Retype each entry verbatim. Do not include the images.

Top of TASK INPUTS

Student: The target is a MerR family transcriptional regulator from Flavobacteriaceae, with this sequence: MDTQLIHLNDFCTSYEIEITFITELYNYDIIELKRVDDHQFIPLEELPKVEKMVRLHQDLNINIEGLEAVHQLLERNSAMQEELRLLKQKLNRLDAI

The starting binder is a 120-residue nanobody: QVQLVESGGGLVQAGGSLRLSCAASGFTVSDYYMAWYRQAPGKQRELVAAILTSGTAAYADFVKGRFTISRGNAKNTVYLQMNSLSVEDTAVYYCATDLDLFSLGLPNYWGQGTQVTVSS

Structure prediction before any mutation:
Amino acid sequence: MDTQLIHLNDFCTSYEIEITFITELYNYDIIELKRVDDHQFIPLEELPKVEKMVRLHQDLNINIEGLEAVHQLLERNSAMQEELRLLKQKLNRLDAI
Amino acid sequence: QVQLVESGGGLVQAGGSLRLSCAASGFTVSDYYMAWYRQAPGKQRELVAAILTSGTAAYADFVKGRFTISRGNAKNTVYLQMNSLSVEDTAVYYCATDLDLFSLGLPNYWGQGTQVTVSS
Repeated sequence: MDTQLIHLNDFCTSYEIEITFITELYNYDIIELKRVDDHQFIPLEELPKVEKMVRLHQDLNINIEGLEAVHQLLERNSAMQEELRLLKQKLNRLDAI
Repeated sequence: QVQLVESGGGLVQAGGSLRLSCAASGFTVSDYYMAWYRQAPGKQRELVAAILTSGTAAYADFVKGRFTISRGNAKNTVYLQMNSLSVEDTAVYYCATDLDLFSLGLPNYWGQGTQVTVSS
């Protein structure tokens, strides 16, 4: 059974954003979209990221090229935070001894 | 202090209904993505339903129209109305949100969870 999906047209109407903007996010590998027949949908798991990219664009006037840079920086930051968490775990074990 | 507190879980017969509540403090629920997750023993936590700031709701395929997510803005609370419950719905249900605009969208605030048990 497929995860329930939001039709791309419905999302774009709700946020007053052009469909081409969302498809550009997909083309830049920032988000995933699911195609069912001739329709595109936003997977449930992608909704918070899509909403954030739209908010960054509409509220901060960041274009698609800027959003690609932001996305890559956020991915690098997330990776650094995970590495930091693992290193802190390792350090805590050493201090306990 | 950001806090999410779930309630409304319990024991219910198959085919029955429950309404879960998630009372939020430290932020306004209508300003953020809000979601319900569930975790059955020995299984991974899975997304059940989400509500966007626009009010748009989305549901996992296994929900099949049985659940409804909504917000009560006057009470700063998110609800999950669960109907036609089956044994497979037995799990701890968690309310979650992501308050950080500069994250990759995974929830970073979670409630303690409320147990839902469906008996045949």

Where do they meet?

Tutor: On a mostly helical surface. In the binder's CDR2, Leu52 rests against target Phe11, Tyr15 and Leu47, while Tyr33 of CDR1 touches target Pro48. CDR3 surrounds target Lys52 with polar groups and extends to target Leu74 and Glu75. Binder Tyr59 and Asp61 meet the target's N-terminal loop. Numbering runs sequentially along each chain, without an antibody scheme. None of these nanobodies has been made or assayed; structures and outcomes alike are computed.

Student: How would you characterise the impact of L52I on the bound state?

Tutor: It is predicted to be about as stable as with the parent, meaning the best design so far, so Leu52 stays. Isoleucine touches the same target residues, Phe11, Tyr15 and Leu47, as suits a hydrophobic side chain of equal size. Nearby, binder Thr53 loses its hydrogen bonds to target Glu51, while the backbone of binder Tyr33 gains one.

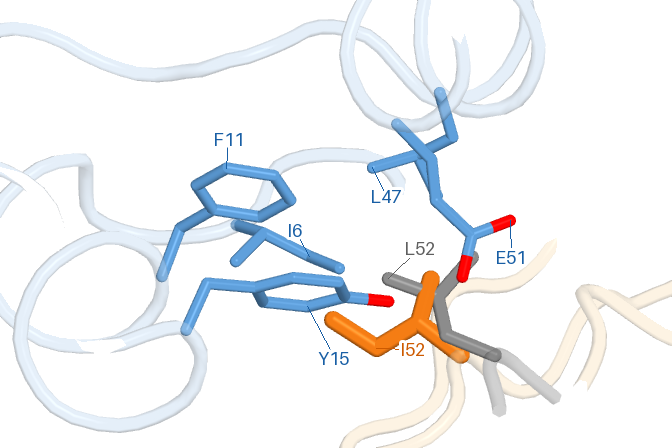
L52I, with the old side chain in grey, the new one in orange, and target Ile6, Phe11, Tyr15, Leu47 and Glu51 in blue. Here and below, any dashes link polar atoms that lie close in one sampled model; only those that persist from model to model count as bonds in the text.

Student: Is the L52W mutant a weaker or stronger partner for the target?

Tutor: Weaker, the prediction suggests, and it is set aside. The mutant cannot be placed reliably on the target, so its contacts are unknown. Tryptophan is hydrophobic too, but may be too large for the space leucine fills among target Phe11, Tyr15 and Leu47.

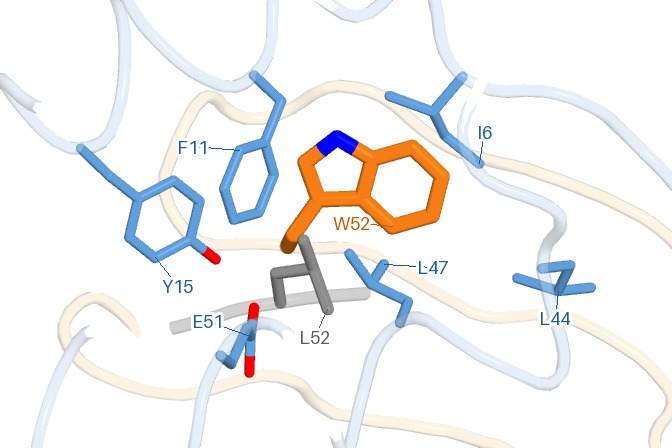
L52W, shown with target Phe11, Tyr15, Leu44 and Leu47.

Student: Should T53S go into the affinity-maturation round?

Bottom of TASK INPUTS

> [YOUR SOLUTION]:
Student: The target is a MerR family transcriptional regulator from Flavobacteriaceae, with this sequence: MDTQLIHLNDFCTSYEIEITFITELYNYDIIELKRVDDHQFIPLEELPKVEKMVRLHQDLNINIEGLEAVHQLLERNSAMQEELRLLKQKLNRLDAI

The starting binder is a 120-residue nanobody: QVQLVESGGGLVQAGGSLRLSCAASGFTVSDYYMAWYRQAPGKQRELVAAILTSGTAAYADFVKGRFTISRGNAKNTVYLQMNSLSVEDTAVYYCATDLDLFSLGLPNYWGQGTQVTVSS

Structure prediction before any mutation:
Amino acid sequence: MDTQLIHLNDFCTSYEIEITFITELYNYDIIELKRVDDHQFIPLEELPKVEKMVRLHQDLNINIEGLEAVHQLLERNSAMQEELRLLKQKLNRLDAI
Amino acid sequence: QVQLVESGGGLVQAGGSLRLSCAASGFTVSDYYMAWYRQAPGKQRELVAAILTSGTAAYADFVKGRFTISRGNAKNTVYLQMNSLSVEDTAVYYCATDLDLFSLGLPNYWGQGTQVTVSS
Repeated sequence: MDTQLIHLNDFCTSYEIEITFITELYNYDIIELKRVDDHQFIPLEELPKVEKMVRLHQDLNINIEGLEAVHQLLERNSAMQEELRLLKQKLNRLDAI
Repeated sequence: QVQLVESGGGLVQAGGSLRLSCAASGFTVSDYYMAWYRQAPGKQRELVAAILTSGTAAYADFVKGRFTISRGNAKNTVYLQMNSLSVEDTAVYYCATDLDLFSLGLPNYWGQGTQVTVSS
């Protein structure tokens, strides 16, 4: 059974954003979209990221090229935070001894 | 202090209904993505339903129209109305949100969870 999906047209109407903007996010590998027949949908798991990219664009006037840079920086930051968490775990074990 | 507190879980017969509540403090629920997750023993936590700031709701395929997510803005609370419950719905249900605009969208605030048990 497929995860329930939001039709791309419905999302774009709700946020007053052009469909081409969302498809550009997909083309830049920032988000995933699911195609069912001739329709595109936003997977449930992608909704918070899509909403954030739209908010960054509409509220901060960041274009698609800027959003690609932001996305890559956020991915690098997330990776650094995970590495930091693992290193802190390792350090805590050493201090306990 | 950001806090999410779930309630409304319990024991219910198959085919029955429950309404879960998630009372939020430290932020306004209508300003953020809000979601319900569930975790059955020995299984991974899975997304059940989400509500966007626009009010748009989305549901996992296994929900099949049985659940409804909504917000009560006057009470700063998110609800999950669960109907036609089956044994497979037995799990701890968690309310979650992501308050950080500069994250990759995974929830970073979670409630303690409320147990839902469906008996045949």

Where do they meet?

Tutor: On a mostly helical surface. In the binder's CDR2, Leu52 rests against target Phe11, Tyr15 and Leu47, while Tyr33 of CDR1 touches target Pro48. CDR3 surrounds target Lys52 with polar groups and extends to target Leu74 and Glu75. Binder Tyr59 and Asp61 meet the target's N-terminal loop. Numbering runs sequentially along each chain, without an antibody scheme. None of these nanobodies has been made or assayed; structures and outcomes alike are computed.

Student: How would you characterise the impact of L52I on the bound state?

Tutor: It is predicted to be about as stable as with the parent, meaning the best design so far, so Leu52 stays. Isoleucine touches the same target residues, Phe11, Tyr15 and Leu47, as suits a hydrophobic side chain of equal size. Nearby, binder Thr53 loses its hydrogen bonds to target Glu51, while the backbone of binder Tyr33 gains one.

L52I, with the old side chain in grey, the new one in orange, and target Ile6, Phe11, Tyr15, Leu47 and Glu51 in blue. Here and below, any dashes link polar atoms that lie close in one sampled model; only those that persist from model to model count as bonds in the text.

Student: Is the L52W mutant a weaker or stronger partner for the target?

Tutor: Weaker, the prediction suggests, and it is set aside. The mutant cannot be placed reliably on the target, so its contacts are unknown. Tryptophan is hydrophobic too, but may be too large for the space leucine fills among target Phe11, Tyr15 and Leu47.

L52W, shown with target Phe11, Tyr15, Leu44 and Leu47.

Student: Should T53S go into the affinity-maturation round?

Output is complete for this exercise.